[[ Listed entries open ]]
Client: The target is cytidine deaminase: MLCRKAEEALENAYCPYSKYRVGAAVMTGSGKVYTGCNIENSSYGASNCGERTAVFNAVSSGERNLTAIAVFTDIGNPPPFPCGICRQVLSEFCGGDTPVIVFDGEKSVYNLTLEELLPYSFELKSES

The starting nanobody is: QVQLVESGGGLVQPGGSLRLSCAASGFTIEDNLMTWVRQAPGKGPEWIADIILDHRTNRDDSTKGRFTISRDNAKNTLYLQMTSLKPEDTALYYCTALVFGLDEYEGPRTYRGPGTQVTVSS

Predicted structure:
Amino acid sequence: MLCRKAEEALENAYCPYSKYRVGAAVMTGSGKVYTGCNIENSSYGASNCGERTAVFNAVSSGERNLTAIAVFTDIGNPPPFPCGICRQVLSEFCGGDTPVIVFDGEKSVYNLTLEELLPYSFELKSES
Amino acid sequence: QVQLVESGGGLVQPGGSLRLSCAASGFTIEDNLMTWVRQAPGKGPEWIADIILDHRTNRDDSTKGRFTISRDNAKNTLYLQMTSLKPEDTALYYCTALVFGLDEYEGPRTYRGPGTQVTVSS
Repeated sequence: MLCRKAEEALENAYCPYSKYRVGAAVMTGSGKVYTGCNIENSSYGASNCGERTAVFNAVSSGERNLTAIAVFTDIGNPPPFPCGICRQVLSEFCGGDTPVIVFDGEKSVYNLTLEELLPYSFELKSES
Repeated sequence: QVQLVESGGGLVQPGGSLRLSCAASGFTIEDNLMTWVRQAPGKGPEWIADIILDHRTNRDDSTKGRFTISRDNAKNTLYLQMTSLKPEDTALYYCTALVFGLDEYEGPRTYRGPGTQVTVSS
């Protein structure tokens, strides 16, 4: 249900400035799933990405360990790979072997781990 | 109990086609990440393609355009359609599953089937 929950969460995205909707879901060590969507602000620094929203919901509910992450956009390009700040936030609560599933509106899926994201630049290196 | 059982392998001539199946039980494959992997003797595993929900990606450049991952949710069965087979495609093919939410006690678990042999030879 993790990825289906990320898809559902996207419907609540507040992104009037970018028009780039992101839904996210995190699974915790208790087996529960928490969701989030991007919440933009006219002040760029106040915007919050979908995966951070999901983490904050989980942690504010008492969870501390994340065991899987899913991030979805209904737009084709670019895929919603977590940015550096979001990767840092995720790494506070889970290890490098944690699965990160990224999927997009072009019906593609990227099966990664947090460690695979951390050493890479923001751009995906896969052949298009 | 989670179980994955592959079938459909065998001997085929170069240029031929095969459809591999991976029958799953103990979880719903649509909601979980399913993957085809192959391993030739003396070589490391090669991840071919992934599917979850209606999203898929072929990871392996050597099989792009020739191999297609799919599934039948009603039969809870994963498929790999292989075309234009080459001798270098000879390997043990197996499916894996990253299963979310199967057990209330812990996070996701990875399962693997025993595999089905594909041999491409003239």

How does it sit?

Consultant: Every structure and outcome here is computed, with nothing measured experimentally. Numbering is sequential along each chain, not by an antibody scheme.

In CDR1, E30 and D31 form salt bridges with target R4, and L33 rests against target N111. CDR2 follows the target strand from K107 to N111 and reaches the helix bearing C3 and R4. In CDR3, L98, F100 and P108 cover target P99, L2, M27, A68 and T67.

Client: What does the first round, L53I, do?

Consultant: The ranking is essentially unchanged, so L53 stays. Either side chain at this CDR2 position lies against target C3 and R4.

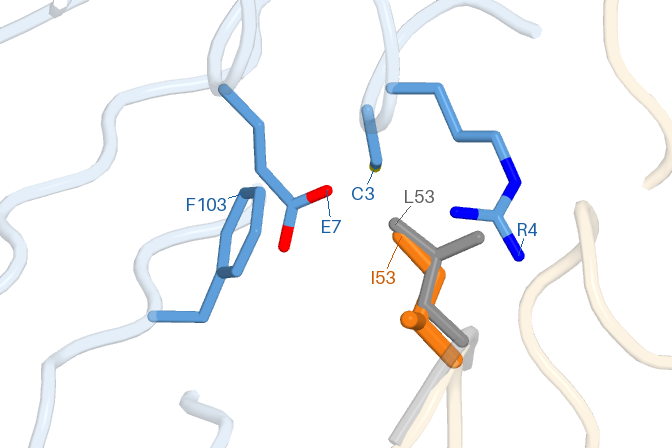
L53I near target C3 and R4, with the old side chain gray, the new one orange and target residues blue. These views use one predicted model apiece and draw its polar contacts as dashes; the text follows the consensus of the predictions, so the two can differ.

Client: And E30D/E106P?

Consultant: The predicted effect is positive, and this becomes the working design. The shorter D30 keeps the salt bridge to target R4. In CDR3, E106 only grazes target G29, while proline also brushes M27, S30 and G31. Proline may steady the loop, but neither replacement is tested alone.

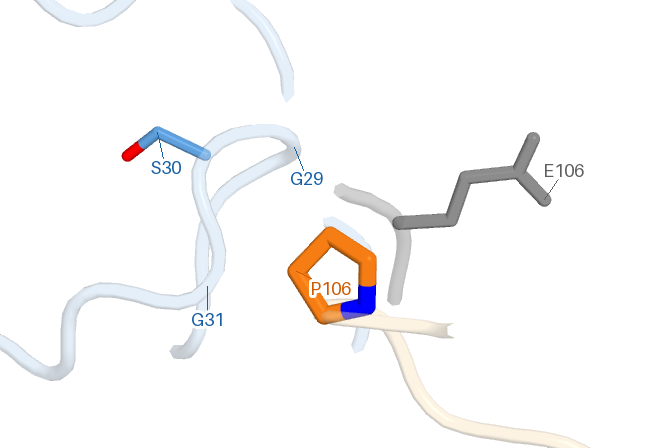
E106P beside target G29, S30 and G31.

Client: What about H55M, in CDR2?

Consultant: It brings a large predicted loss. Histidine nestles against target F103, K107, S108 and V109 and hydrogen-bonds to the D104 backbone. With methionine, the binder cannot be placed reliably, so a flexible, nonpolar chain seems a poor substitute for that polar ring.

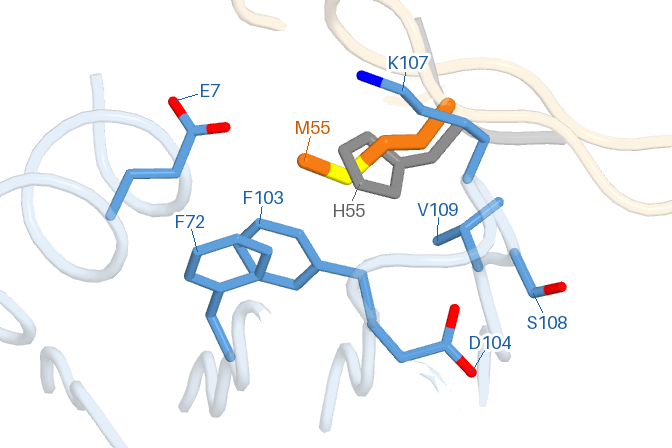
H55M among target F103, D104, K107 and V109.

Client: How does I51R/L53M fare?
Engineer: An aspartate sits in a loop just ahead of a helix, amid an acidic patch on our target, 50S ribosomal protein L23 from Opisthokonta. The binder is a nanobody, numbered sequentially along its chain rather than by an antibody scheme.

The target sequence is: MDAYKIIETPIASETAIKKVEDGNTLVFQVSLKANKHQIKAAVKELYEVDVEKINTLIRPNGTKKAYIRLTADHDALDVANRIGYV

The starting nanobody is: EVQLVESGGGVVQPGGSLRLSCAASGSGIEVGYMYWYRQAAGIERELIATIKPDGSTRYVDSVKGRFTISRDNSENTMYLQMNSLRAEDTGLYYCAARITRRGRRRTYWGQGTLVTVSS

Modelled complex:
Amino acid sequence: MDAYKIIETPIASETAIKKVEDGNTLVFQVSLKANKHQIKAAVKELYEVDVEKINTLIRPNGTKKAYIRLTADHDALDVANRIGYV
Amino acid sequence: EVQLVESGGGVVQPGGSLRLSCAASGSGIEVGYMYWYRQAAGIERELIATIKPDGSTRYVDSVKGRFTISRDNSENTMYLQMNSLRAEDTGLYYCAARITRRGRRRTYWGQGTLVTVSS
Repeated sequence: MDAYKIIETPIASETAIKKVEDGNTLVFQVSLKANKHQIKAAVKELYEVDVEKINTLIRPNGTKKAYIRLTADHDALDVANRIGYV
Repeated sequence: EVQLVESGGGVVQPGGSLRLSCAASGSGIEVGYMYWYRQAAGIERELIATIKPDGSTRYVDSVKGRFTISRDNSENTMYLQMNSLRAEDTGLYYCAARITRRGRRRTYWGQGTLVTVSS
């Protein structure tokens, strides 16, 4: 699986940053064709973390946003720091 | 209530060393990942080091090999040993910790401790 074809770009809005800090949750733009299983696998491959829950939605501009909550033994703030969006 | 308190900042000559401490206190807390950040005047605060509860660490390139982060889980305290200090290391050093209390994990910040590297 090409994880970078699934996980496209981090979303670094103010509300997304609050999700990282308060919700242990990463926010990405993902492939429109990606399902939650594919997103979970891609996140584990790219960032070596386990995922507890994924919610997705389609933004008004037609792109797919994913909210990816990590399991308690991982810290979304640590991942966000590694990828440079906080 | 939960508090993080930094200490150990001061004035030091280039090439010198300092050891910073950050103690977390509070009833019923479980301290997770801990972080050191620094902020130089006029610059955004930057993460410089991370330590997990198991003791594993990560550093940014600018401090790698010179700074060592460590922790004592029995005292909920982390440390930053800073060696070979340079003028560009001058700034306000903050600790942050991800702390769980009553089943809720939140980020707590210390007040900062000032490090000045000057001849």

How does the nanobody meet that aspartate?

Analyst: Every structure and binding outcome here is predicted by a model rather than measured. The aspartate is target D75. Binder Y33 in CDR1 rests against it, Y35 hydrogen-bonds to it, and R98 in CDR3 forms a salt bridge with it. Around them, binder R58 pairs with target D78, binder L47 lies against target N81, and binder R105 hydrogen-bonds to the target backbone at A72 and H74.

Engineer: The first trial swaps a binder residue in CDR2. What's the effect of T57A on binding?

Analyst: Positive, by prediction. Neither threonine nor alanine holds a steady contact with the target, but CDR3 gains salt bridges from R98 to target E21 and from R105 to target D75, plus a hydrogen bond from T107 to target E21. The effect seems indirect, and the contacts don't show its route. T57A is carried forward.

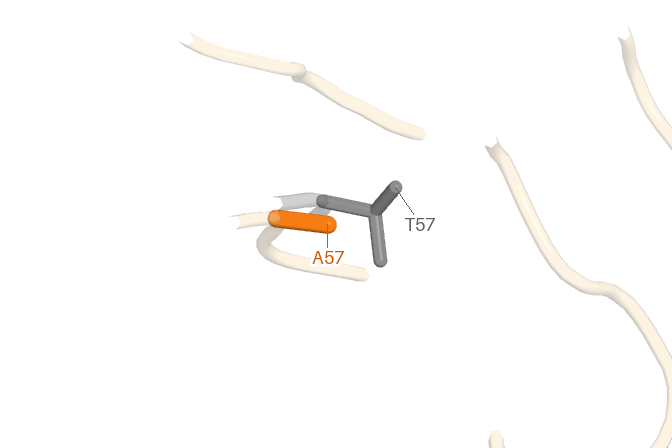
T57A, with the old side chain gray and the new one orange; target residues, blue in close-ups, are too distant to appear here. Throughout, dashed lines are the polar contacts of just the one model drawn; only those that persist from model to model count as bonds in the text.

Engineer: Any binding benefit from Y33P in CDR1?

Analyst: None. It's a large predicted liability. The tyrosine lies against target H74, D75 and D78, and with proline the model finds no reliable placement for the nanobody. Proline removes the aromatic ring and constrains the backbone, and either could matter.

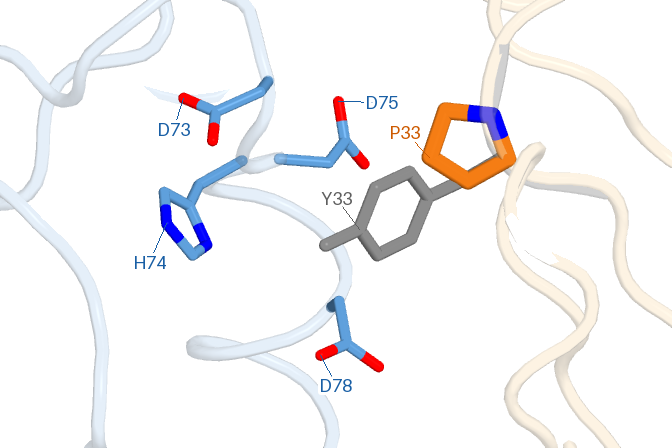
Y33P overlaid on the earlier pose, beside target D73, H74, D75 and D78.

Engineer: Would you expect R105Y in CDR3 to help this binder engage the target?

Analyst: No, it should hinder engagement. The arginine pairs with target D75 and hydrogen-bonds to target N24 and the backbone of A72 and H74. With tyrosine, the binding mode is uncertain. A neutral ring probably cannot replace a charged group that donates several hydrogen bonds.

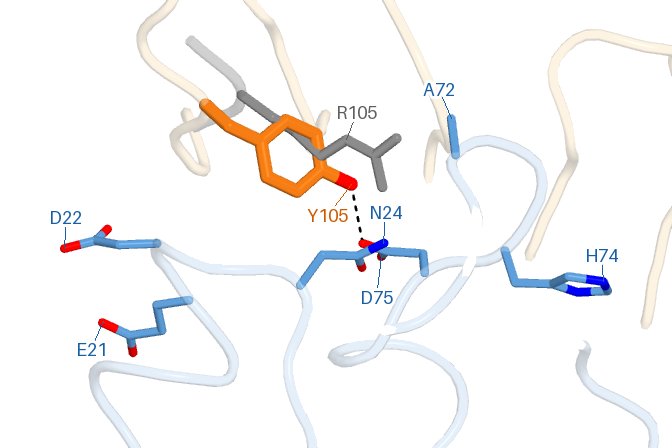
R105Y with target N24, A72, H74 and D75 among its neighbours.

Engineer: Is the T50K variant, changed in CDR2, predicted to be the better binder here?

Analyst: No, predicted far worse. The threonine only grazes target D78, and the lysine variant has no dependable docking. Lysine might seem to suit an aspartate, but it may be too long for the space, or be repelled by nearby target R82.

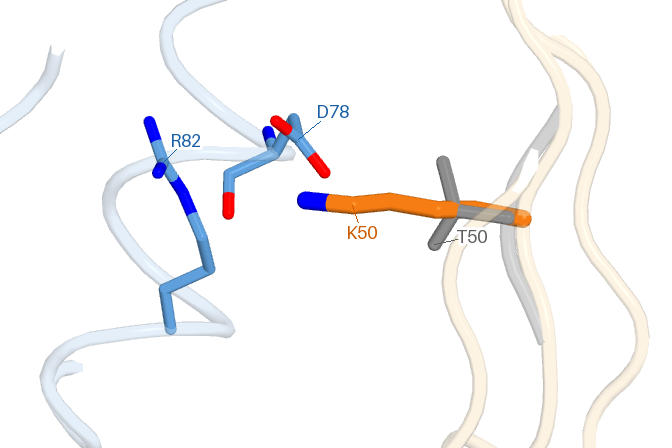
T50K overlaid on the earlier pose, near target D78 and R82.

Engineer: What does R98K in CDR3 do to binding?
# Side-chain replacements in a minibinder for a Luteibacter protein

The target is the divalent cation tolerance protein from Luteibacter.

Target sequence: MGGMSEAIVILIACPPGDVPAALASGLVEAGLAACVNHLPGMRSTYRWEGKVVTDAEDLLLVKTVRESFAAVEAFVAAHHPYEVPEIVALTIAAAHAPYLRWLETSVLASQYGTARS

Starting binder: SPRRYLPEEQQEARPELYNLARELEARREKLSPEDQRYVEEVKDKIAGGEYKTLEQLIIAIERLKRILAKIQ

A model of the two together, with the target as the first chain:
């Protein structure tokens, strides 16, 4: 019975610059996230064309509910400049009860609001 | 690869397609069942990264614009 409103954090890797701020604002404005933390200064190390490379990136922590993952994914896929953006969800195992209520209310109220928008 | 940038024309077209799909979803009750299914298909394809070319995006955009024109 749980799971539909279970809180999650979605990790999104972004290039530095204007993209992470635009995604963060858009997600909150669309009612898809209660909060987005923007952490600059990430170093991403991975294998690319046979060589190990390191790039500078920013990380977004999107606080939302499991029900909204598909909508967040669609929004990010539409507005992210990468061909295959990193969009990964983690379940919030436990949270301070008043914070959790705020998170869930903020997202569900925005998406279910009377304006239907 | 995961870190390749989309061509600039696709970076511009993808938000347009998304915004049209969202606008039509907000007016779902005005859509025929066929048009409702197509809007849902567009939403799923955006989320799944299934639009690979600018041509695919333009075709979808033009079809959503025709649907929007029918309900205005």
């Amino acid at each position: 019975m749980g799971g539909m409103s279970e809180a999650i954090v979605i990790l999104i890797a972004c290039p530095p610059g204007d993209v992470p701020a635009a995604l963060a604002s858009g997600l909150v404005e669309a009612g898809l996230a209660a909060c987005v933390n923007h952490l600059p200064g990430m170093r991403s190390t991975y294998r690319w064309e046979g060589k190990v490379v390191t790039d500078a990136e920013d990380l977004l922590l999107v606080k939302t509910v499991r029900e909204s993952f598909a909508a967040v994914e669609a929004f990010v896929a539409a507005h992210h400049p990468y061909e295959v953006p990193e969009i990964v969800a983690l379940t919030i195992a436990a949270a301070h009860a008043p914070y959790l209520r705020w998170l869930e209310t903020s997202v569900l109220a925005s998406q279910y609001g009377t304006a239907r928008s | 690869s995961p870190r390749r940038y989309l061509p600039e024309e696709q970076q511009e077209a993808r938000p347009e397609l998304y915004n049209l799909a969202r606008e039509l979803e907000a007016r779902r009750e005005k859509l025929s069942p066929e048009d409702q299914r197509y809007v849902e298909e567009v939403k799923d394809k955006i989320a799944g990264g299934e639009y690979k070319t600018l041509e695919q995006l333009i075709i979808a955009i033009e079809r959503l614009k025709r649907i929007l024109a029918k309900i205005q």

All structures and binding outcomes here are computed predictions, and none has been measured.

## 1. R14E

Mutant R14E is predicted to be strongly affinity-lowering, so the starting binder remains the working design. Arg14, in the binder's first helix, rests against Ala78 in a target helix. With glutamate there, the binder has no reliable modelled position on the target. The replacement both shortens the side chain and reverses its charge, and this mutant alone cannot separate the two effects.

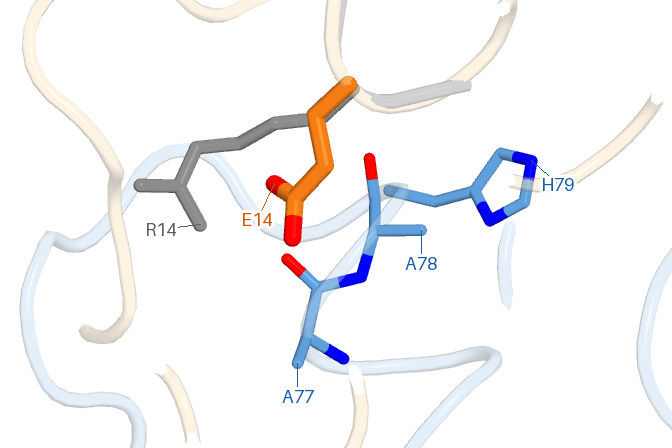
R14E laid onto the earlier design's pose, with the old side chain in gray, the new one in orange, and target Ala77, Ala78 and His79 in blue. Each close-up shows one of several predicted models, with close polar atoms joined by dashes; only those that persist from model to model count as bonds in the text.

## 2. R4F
[[ Listed entries closed ]]
Copy every line of the records above that contains "design".

Consultant: The predicted effect is positive, and this becomes the working design. The shorter D30 keeps the salt bridge to target R4. In CDR3, E106 only grazes target G29, while proline also brushes M27, S30 and G31. Proline may steady the loop, but neither replacement is tested alone.
Mutant R14E is predicted to be strongly affinity-lowering, so the starting binder remains the working design. Arg14, in the binder's first helix, rests against Ala78 in a target helix. With glutamate there, the binder has no reliable modelled position on the target. The replacement both shortens the side chain and reverses its charge, and this mutant alone cannot separate the two effects.
R14E laid onto the earlier design's pose, with the old side chain in gray, the new one in orange, and target Ala77, Ala78 and His79 in blue. Each close-up shows one of several predicted models, with close polar atoms joined by dashes; only those that persist from model to model count as bonds in the text.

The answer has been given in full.